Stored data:
%%

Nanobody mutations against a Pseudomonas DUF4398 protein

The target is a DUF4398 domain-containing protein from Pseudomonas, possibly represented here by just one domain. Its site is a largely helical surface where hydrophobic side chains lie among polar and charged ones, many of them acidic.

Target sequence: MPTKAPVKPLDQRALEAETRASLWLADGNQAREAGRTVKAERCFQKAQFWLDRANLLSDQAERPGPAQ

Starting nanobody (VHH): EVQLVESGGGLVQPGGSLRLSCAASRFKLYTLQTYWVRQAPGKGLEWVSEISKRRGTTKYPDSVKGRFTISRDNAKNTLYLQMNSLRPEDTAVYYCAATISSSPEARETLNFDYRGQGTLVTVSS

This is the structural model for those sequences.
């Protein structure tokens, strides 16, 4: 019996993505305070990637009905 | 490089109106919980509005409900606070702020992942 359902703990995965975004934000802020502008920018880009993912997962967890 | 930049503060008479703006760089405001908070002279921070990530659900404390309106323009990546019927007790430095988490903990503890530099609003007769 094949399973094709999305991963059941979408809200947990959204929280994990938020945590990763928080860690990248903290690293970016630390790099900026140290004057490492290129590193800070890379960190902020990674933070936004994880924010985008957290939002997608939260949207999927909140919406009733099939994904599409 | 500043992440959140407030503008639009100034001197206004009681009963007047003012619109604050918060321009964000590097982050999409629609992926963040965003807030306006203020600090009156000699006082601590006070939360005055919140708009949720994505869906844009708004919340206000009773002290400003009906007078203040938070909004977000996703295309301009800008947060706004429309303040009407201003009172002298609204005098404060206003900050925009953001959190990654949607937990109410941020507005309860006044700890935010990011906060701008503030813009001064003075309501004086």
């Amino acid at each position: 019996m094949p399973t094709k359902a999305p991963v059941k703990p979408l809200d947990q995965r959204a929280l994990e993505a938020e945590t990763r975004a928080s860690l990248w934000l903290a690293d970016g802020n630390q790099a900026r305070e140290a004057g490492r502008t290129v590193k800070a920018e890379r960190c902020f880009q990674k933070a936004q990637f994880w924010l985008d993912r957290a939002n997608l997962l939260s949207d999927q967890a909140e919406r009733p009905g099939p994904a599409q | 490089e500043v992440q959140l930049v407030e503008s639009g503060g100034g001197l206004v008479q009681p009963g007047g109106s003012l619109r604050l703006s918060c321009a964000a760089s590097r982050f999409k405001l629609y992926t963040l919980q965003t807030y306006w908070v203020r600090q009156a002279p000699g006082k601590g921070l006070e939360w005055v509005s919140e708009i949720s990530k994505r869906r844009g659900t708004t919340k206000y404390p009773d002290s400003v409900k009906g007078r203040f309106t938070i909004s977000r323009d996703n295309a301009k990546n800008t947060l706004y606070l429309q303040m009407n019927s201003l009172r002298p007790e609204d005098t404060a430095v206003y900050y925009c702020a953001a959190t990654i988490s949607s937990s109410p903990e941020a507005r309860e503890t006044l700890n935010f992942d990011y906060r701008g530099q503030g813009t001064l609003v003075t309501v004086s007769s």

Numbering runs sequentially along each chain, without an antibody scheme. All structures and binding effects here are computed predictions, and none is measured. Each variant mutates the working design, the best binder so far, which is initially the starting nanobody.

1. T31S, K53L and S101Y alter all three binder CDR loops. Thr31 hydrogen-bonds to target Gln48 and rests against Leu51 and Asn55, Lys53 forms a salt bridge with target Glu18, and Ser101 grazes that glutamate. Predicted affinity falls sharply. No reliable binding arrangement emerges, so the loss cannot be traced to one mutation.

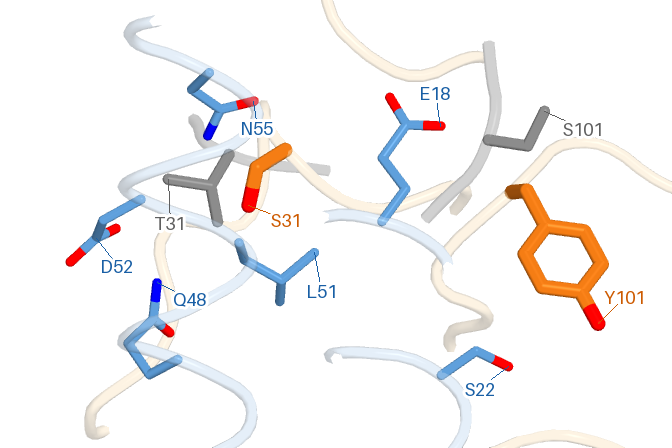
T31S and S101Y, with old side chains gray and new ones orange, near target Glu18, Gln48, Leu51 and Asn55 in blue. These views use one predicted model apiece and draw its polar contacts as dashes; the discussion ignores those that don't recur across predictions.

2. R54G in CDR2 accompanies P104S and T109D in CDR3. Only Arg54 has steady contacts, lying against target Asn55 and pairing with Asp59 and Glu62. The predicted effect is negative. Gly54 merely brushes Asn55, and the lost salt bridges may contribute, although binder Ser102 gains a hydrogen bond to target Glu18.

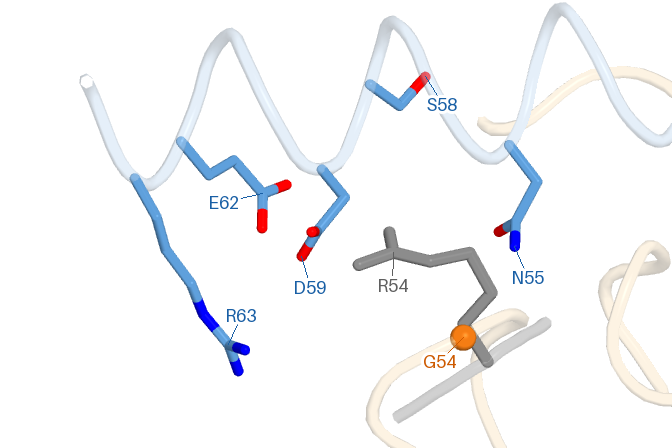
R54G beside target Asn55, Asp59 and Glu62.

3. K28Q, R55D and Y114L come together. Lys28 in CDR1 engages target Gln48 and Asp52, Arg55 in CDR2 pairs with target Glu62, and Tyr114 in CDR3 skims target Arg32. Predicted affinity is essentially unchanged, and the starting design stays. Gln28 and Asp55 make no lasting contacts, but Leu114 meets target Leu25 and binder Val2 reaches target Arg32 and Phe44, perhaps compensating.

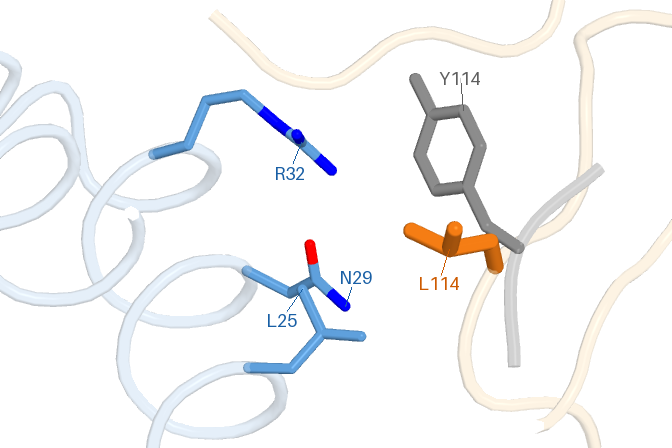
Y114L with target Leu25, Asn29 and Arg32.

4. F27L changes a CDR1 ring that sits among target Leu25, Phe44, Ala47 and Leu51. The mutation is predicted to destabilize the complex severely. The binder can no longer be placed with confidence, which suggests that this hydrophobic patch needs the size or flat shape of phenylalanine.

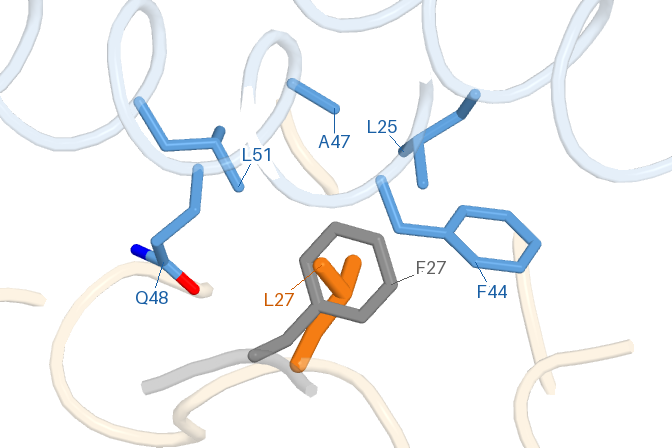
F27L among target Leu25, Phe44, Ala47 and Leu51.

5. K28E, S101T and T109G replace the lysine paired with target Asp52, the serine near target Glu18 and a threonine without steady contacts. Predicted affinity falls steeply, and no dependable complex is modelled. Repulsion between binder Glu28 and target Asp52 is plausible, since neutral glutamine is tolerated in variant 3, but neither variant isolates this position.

%%

> **PROBLEM**
Retype exactly the lines from the one containing "Y114L with target Leu25, Asn29 and Arg32." through the last line of the records above, both included, and leave out any pictures.

> **FINAL ANSWER**
Y114L with target Leu25, Asn29 and Arg32.

4. F27L changes a CDR1 ring that sits among target Leu25, Phe44, Ala47 and Leu51. The mutation is predicted to destabilize the complex severely. The binder can no longer be placed with confidence, which suggests that this hydrophobic patch needs the size or flat shape of phenylalanine.

F27L among target Leu25, Phe44, Ala47 and Leu51.

5. K28E, S101T and T109G replace the lysine paired with target Asp52, the serine near target Glu18 and a threonine without steady contacts. Predicted affinity falls steeply, and no dependable complex is modelled. Repulsion between binder Glu28 and target Asp52 is plausible, since neutral glutamine is tolerated in variant 3, but neither variant isolates this position.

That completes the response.